(Data items)
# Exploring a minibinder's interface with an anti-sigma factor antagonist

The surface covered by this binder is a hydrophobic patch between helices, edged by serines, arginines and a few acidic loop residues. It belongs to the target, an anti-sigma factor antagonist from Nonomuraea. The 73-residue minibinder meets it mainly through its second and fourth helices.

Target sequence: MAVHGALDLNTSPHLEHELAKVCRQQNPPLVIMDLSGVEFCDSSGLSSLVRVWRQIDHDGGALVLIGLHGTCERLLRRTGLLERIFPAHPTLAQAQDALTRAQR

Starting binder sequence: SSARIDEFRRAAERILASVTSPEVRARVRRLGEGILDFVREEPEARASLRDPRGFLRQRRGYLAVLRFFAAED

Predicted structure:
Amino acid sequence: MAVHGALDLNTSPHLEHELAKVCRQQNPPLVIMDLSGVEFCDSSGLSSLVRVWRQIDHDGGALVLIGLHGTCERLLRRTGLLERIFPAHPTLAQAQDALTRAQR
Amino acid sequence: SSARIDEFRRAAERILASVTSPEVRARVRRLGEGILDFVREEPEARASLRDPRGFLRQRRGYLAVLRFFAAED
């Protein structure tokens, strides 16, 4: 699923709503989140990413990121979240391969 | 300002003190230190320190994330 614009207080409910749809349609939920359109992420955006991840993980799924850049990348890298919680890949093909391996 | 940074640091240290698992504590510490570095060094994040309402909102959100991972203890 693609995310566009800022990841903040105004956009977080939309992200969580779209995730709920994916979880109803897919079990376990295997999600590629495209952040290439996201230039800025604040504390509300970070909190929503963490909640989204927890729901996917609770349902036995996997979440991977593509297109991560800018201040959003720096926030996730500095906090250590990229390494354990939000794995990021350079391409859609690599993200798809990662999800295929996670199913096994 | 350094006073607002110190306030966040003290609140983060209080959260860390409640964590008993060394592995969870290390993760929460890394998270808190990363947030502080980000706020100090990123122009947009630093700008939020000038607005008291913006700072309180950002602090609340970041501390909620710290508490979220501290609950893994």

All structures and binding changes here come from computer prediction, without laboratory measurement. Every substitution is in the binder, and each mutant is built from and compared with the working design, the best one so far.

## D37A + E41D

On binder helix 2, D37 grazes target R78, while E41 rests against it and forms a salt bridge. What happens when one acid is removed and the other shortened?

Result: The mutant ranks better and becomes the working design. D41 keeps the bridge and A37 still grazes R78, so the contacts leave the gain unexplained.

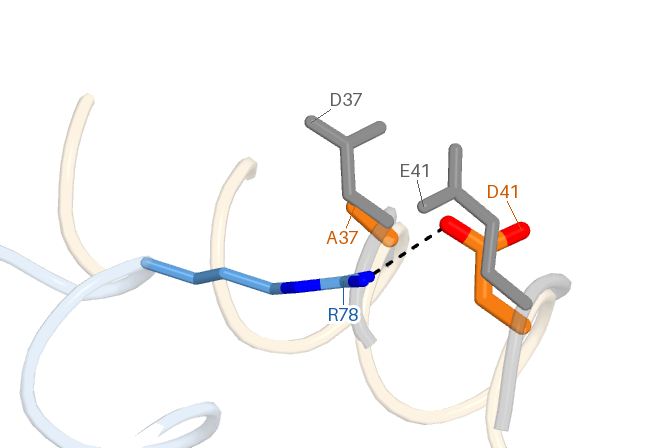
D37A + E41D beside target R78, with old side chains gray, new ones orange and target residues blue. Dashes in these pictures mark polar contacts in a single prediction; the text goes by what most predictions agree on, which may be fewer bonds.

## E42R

--

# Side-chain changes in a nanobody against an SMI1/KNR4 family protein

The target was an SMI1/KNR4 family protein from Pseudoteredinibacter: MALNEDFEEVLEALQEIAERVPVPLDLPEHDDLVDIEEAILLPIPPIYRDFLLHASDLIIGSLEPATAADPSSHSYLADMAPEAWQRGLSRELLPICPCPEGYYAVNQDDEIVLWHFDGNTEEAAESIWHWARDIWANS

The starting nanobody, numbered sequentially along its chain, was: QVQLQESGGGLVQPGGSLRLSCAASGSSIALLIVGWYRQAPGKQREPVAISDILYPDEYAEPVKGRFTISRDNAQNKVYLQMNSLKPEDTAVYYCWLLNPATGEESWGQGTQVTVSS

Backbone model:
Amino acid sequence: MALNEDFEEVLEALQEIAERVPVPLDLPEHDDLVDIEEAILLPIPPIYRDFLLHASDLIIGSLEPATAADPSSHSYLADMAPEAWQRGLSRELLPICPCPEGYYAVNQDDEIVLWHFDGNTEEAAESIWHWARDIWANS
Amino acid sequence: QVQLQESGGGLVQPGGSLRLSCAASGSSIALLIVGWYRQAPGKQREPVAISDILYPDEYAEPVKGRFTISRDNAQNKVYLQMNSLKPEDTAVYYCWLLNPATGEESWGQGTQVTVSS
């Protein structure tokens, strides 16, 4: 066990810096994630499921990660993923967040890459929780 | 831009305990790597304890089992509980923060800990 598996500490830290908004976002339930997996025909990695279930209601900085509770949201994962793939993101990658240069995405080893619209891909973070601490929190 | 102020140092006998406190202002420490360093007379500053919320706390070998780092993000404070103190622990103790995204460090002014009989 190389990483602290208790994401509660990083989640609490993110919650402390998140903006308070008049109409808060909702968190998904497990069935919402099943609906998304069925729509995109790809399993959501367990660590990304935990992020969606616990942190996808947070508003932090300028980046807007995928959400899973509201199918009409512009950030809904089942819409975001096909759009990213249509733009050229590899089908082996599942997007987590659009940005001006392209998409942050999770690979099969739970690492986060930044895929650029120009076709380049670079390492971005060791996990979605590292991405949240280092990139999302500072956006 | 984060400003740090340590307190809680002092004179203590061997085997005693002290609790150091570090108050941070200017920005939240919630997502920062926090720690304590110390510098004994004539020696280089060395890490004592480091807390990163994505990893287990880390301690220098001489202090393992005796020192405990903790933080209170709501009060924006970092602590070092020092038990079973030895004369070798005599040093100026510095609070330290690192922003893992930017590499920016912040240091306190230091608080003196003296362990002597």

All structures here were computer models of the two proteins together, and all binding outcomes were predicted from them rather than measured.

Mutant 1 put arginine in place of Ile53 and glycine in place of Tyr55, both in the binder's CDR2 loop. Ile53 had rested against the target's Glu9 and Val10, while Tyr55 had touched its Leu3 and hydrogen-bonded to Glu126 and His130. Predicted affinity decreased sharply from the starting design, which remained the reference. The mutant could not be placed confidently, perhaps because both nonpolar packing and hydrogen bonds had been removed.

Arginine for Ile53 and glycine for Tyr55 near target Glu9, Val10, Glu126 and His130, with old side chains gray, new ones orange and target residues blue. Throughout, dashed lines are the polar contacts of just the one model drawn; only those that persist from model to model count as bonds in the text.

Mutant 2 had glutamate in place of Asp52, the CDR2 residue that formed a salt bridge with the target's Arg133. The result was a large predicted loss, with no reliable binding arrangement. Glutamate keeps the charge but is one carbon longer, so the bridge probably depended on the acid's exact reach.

---

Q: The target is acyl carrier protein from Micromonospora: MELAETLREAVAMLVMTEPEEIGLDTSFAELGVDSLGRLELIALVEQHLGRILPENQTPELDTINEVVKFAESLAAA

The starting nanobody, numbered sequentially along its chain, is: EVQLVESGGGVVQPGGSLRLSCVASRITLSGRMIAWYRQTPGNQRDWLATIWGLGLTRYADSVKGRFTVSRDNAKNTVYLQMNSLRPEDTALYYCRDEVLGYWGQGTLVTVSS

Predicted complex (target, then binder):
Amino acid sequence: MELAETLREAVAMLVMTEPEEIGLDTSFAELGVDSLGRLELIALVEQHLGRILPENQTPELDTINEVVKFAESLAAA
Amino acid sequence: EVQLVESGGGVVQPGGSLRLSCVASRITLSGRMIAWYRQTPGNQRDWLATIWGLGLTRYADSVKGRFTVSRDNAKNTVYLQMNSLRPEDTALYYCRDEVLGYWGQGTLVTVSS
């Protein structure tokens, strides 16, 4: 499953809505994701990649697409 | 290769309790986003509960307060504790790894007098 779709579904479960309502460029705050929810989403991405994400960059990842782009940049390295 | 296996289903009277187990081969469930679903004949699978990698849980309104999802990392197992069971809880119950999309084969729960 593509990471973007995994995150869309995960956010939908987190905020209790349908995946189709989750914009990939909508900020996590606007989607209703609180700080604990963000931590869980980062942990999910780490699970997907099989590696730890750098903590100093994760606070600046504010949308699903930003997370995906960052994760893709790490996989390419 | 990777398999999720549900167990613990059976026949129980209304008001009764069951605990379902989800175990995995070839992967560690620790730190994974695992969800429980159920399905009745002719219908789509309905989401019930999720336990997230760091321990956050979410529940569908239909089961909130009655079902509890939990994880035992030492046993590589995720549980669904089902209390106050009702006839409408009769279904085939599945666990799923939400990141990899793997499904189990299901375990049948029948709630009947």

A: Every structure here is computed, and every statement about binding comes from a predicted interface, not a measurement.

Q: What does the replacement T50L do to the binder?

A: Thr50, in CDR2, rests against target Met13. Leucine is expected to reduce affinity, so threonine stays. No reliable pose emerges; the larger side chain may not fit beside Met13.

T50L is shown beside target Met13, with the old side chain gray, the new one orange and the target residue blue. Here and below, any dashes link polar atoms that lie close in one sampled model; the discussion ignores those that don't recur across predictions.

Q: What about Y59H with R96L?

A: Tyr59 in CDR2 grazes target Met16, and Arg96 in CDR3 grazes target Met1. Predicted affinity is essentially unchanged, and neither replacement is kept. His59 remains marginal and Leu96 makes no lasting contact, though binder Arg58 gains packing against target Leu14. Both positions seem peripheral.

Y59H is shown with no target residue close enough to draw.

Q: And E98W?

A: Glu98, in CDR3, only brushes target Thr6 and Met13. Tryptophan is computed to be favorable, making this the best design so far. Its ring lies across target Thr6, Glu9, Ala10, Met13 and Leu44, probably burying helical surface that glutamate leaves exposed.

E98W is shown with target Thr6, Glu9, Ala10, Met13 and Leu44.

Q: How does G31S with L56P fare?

- Goal of the exercise -
Give back the records above exactly, limited to the lines between the one holding "A: Every structure" and the one holding "Q: How does G31S with L56P fare?", inclusive.

- Exercise answer -
A: Every structure here is computed, and every statement about binding comes from a predicted interface, not a measurement.

Q: What does the replacement T50L do to the binder?

A: Thr50, in CDR2, rests against target Met13. Leucine is expected to reduce affinity, so threonine stays. No reliable pose emerges; the larger side chain may not fit beside Met13.

T50L is shown beside target Met13, with the old side chain gray, the new one orange and the target residue blue. Here and below, any dashes link polar atoms that lie close in one sampled model; the discussion ignores those that don't recur across predictions.

Q: What about Y59H with R96L?

A: Tyr59 in CDR2 grazes target Met16, and Arg96 in CDR3 grazes target Met1. Predicted affinity is essentially unchanged, and neither replacement is kept. His59 remains marginal and Leu96 makes no lasting contact, though binder Arg58 gains packing against target Leu14. Both positions seem peripheral.

Y59H is shown with no target residue close enough to draw.

Q: And E98W?

A: Glu98, in CDR3, only brushes target Thr6 and Met13. Tryptophan is computed to be favorable, making this the best design so far. Its ring lies across target Thr6, Glu9, Ala10, Met13 and Leu44, probably burying helical surface that glutamate leaves exposed.

E98W is shown with target Thr6, Glu9, Ala10, Met13 and Leu44.

Q: How does G31S with L56P fare?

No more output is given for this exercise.